### WHAT TO PRODUCE
Write out every line from the listing below where the string "calculation" is found.

********************

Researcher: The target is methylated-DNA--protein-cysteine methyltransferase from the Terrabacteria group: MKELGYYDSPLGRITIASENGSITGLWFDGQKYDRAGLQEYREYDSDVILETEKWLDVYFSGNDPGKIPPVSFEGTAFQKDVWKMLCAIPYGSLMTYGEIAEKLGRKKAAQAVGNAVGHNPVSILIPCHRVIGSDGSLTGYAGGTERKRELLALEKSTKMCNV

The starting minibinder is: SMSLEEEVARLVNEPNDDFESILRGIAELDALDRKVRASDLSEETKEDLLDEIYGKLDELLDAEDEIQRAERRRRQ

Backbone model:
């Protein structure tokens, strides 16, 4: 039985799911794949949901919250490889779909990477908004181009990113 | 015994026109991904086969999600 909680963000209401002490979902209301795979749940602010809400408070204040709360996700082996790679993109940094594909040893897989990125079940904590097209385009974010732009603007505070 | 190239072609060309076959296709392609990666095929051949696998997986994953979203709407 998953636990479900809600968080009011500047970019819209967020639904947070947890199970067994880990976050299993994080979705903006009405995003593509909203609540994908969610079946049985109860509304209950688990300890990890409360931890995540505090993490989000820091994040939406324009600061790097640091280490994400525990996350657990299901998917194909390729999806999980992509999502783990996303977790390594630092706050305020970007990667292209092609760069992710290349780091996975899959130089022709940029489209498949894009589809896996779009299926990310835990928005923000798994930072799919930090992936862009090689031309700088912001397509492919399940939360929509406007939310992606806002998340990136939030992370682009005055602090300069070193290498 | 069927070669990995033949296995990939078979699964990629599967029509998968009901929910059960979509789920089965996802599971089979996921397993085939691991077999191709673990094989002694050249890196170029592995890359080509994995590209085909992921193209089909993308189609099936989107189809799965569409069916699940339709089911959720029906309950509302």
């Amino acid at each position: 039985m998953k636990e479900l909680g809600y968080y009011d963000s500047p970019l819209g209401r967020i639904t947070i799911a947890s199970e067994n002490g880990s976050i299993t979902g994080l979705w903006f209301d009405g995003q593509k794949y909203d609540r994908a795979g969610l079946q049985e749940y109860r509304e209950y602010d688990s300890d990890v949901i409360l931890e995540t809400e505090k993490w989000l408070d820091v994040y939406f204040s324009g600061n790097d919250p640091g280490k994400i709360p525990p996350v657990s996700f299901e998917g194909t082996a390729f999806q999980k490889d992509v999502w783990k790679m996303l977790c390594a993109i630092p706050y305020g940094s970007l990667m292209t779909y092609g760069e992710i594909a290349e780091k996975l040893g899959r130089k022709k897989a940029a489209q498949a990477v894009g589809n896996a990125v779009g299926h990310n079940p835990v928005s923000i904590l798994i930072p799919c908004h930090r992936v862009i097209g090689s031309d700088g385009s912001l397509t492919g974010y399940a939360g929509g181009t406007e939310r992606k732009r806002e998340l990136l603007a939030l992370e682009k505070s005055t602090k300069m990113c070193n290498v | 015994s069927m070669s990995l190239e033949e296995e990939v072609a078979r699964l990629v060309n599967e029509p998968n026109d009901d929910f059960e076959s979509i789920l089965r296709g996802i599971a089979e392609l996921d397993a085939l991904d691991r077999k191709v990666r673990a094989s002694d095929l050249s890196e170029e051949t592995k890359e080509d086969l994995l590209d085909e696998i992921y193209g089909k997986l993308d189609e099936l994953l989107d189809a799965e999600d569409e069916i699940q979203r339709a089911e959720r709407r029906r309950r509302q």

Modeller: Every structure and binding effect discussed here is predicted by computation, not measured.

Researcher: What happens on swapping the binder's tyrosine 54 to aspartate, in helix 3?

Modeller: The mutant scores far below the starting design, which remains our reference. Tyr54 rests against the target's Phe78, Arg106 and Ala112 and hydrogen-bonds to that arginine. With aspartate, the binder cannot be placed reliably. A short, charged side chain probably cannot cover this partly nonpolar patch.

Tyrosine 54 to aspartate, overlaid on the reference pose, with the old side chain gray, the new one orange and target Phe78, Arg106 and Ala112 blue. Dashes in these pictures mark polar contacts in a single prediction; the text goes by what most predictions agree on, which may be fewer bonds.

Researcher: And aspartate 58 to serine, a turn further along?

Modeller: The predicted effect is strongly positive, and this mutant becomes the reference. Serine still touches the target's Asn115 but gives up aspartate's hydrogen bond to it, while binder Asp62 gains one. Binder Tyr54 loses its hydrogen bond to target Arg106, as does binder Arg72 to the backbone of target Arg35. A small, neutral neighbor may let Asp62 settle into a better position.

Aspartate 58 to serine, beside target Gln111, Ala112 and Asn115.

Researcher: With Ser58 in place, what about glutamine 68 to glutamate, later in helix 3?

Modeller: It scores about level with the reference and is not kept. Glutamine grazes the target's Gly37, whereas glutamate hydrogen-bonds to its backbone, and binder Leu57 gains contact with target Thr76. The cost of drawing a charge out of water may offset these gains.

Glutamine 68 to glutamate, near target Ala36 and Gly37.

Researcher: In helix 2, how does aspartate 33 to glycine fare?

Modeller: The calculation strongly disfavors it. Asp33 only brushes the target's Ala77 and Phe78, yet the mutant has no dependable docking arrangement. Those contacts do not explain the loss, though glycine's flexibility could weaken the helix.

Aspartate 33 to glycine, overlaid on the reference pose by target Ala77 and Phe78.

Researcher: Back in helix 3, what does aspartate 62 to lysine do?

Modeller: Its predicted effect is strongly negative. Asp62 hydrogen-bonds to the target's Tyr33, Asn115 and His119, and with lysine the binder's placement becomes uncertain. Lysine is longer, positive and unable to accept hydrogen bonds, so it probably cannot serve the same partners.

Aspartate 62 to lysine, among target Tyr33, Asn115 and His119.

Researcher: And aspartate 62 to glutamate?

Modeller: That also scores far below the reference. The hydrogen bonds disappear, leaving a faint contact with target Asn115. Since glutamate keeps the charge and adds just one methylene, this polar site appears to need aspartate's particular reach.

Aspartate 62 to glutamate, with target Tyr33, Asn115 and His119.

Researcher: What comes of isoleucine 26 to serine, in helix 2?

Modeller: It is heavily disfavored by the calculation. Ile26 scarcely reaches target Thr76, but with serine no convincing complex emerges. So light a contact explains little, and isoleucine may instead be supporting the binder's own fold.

********************

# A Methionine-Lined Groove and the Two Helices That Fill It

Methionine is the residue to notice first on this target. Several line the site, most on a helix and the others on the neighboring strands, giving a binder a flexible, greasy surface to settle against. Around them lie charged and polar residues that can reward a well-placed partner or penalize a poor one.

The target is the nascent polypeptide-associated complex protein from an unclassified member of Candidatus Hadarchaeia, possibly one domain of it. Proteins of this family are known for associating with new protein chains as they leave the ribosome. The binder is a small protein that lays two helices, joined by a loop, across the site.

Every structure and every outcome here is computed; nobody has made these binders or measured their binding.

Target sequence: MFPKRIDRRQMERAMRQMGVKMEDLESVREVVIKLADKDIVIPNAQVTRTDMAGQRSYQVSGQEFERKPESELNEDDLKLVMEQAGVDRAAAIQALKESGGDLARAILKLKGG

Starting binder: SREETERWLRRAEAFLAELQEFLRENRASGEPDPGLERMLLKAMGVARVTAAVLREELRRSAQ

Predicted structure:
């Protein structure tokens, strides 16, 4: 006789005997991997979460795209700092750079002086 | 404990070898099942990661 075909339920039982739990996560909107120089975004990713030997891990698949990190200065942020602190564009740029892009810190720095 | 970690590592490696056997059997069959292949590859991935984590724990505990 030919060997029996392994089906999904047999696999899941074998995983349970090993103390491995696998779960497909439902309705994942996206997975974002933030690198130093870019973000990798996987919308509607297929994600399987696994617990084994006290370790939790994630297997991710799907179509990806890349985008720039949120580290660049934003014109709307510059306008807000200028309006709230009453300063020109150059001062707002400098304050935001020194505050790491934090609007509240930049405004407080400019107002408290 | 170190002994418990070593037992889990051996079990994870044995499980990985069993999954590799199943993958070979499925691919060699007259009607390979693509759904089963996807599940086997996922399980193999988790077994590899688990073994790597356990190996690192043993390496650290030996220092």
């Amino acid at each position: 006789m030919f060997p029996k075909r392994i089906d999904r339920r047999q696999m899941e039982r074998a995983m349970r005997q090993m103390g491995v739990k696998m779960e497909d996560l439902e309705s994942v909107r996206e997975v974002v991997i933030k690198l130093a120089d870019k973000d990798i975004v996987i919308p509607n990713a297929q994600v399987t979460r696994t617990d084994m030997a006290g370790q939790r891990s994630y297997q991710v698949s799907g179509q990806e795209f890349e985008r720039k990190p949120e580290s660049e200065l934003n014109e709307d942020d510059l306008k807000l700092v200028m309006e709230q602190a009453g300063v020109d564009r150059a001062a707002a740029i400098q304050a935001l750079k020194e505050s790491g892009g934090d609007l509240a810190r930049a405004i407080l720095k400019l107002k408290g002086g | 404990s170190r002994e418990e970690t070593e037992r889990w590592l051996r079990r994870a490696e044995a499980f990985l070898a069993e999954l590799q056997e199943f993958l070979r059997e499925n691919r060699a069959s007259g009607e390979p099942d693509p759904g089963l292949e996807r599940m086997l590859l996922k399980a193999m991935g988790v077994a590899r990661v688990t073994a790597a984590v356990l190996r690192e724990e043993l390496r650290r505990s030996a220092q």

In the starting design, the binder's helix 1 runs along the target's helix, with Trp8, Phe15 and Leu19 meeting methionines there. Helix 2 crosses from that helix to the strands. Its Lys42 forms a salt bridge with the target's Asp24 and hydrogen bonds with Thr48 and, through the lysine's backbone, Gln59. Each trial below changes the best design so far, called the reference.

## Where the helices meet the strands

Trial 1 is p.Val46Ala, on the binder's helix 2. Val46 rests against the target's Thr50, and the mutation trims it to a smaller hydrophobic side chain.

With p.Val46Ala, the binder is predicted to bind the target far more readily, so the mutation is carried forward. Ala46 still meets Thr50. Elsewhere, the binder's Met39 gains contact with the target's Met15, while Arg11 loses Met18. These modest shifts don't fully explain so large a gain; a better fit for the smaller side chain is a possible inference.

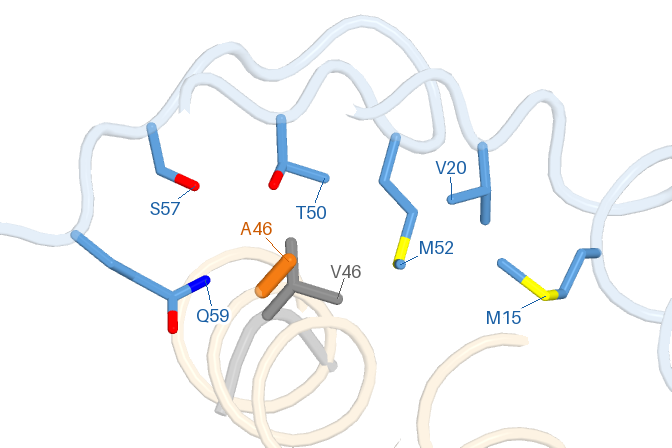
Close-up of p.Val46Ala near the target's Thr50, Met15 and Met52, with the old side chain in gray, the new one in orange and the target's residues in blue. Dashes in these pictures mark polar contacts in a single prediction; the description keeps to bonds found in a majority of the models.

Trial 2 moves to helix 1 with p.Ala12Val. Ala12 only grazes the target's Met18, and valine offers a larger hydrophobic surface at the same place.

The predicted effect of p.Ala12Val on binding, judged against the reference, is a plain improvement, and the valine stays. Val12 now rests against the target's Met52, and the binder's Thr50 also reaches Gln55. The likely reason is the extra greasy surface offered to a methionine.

********************

### COMPLETED TASK
Modeller: The calculation strongly disfavors it. Asp33 only brushes the target's Ala77 and Phe78, yet the mutant has no dependable docking arrangement. Those contacts do not explain the loss, though glycine's flexibility could weaken the helix.
Modeller: It is heavily disfavored by the calculation. Ile26 scarcely reaches target Thr76, but with serine no convincing complex emerges. So light a contact explains little, and isoleucine may instead be supporting the binder's own fold.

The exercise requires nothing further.